The company emerges from Versant’s Ridgeline discovery engine in Basel, Switzerland, with $30 million. The cash will bankroll the development of a portfolio of T-cell receptor (TCR) treatments based on the work of the company’s co-founders, Gennaro De Libero, M.D., and Lucia Mori, Ph.D., who are both on the faculty at the University of Basel.
The company will develop treatments based on T cells that target metabolites, like sugars, presented in cancer cells by a molecule called MR1 (MHC class I-related molecule 1). Known as MR1T cells, “the immune system evolved these T cells to recognize when a human cell has aberrant or malfunctioning metabolism going on,” said Alex Mayweg, Ph.D., managing director at Versant and a member of Matterhorn's board.
The metabolites are the byproducts of cell processes and bind to MR1 to make stable complexes, De Libero and Mayweg said. Because cancer cells proliferate so quickly, they rack up these metabolites in far larger numbers than healthy cells, allowing MR1T cells to zero in on tumors without harming healthy tissue.
What’s more, they don’t build up in specific kinds of cancers.
“The same metabolite can be accumulating in melanoma cells, for example, but also in liver cancers. This will be a therapeutic approach that can target different tumors from different organs,” De Libero said.

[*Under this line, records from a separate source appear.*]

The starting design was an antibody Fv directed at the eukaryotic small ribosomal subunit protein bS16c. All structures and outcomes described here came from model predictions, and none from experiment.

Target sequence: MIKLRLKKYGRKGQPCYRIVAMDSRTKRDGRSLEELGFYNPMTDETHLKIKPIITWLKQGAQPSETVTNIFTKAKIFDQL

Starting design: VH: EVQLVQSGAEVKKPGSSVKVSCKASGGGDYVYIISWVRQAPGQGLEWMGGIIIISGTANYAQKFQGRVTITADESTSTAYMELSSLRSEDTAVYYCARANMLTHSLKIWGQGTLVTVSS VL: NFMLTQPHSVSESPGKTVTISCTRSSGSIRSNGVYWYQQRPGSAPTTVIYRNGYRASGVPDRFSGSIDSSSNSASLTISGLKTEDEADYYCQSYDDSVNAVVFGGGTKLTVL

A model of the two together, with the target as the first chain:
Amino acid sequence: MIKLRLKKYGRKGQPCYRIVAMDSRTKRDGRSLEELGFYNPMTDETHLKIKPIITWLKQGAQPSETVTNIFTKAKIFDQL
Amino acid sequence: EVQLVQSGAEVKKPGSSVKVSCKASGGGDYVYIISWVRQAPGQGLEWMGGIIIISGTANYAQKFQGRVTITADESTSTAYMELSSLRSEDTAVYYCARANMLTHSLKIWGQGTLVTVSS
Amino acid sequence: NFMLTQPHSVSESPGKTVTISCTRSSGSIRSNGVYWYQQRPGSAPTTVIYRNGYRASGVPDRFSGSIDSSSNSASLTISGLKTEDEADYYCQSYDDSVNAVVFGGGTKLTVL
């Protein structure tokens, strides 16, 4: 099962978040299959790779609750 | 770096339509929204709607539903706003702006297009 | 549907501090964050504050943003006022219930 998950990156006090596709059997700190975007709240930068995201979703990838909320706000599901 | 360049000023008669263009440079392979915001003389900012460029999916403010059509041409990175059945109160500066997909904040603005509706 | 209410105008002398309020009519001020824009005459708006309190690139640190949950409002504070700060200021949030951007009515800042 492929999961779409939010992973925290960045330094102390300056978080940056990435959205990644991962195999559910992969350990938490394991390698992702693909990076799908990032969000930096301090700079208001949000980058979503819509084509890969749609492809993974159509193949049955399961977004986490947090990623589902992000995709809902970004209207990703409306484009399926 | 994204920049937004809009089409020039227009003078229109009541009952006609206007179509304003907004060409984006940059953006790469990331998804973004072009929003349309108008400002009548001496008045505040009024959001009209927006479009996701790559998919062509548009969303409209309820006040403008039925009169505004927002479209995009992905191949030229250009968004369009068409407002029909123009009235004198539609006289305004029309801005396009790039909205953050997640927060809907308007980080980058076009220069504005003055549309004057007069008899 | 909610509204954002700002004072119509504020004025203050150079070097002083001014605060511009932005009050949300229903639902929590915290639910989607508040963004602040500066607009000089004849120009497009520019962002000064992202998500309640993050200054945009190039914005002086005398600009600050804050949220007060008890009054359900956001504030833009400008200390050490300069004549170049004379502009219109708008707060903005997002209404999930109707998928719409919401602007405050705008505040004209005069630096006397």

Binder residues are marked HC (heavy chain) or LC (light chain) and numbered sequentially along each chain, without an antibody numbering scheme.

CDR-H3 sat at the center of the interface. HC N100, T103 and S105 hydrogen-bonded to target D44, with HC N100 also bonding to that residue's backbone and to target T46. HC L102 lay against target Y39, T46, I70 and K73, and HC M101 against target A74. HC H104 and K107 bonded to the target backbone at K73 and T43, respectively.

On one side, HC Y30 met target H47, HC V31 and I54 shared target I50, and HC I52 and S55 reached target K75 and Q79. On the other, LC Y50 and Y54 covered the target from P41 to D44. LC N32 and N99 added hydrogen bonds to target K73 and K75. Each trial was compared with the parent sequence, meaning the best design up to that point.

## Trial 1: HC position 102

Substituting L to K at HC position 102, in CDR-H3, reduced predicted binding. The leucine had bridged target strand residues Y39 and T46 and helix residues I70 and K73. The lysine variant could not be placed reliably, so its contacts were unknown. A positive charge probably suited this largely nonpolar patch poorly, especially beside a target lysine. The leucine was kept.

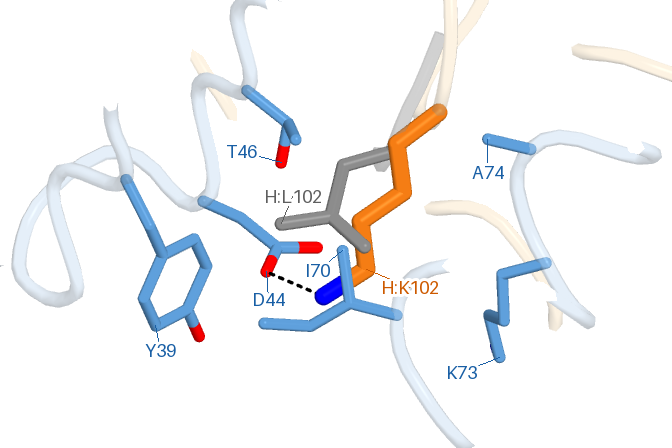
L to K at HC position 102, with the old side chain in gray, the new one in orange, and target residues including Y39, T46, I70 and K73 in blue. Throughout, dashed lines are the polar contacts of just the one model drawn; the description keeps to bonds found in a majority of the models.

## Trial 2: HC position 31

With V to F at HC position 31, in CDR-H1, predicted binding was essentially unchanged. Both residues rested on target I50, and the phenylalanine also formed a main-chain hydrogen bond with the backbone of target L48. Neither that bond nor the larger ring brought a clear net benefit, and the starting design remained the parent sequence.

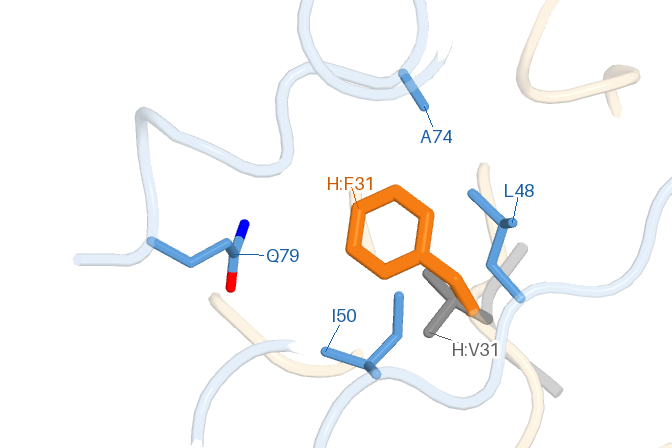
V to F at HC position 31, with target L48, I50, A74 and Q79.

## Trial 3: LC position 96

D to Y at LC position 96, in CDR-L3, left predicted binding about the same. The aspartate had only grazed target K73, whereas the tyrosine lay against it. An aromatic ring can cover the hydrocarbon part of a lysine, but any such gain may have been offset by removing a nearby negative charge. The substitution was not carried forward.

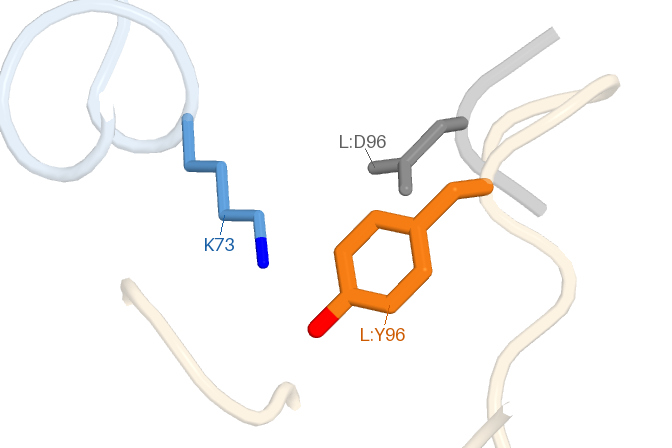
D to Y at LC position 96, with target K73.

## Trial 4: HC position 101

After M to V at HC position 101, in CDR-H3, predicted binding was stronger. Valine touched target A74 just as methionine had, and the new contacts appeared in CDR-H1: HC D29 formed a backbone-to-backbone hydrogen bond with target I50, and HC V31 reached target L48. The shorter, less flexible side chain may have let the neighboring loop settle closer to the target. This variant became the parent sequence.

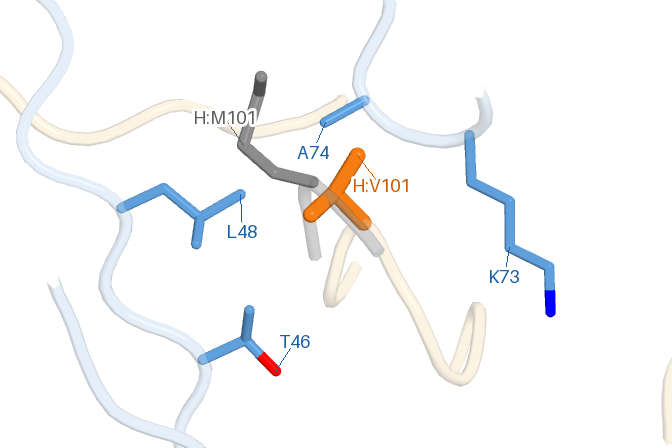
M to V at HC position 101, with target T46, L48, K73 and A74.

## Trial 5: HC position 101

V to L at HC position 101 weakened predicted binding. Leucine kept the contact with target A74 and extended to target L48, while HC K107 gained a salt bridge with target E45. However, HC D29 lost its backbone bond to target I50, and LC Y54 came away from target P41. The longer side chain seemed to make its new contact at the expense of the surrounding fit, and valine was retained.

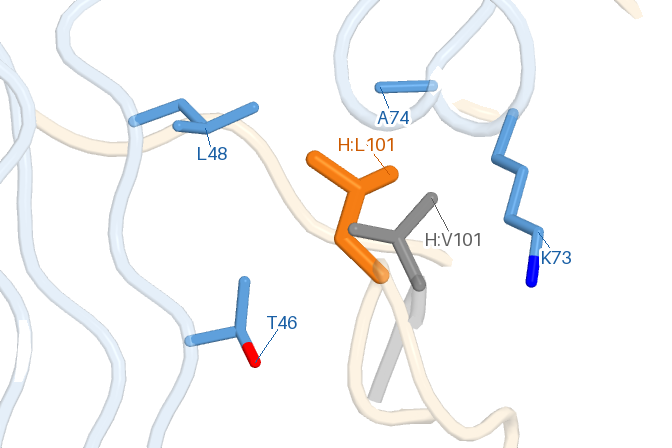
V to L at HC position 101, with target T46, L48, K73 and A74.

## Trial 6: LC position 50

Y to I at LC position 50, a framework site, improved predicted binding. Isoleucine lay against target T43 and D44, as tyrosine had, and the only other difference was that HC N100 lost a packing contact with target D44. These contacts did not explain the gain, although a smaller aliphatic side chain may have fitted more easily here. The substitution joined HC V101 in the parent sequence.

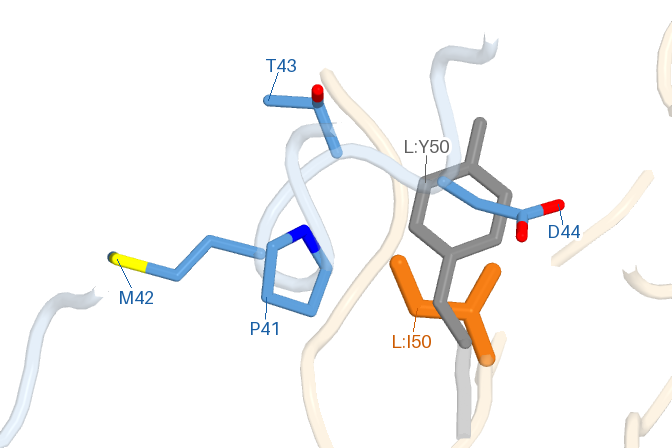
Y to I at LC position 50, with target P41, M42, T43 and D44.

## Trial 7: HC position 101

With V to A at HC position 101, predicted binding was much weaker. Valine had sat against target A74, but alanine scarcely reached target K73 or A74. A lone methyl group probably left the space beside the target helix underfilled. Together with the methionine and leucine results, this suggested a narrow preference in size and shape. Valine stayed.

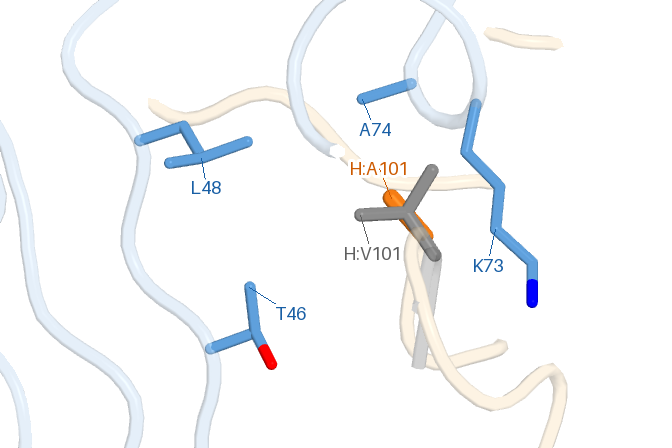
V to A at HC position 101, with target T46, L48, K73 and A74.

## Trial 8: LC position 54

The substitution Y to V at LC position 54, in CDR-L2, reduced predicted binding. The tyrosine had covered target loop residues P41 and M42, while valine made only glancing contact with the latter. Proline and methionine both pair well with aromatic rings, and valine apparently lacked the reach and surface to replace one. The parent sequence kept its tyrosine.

Matterhorn is working on a library of T-cell receptors (TCRs) it can attach to MR1T cells that recognize different metabolites. The goal is to identify the best combination of receptors to go after the metabolites expressed by a given tumor. That way, the same TCRs can be used to treat multiple cancers.
“We can set up a therapy that is, in a way, personalized, but still can be used off the shelf,” De Libero said.
The Matterhorn team will work with Versant’s scientists at Ridgeline to build their platform and a “broad portfolio” of TCR treatments. It plans to start IND-enabling studies on its first development candidates later this year, with plans for a phase 1 study in late 2021. Aside from saying the approach would work in solid tumors and probably also blood cancers, the company is keeping its target indications under wraps.
“We probably don’t want to go for the most complicated and maybe ambitious indications,” Mayweg said. “We’re obviously thinking really big here… But on the other hand, we have to take certain steps first. We need to show our TCRs work just like classical TCRs do in a clinical setting.”
Classical TCR treatments rely on the tumor antigen HLA, to which they bind. Problem is, the treatments only work with certain subtypes of HLA, which means it takes a lot of screening to find treatable patients. To add insult to injury, HLA is downregulated in many cancers, making cancers invisible to T cells. Even if a TCR therapy works, patients may still relapse if their HLA levels drop.
“This type of therapy is intrinsically limited by the polymorphism of HLA molecules,” De Libero said. Unlike HLA, MR1 is monomorphic, meaning it does not differ from patient to patient.
As for CAR-T therapies, their success has been limited in solid tumors because their targets aren’t selective enough, Mayweg said. They’ve worked well in blood cancers because the healthy blood cells caught in the crossfire will soon be replaced with new blood cells.
“[Selectivity] is very important if you want to treat solid tumors because you can’t kill the normal cells in the organ—you’d lose the whole organ,” De Libero said.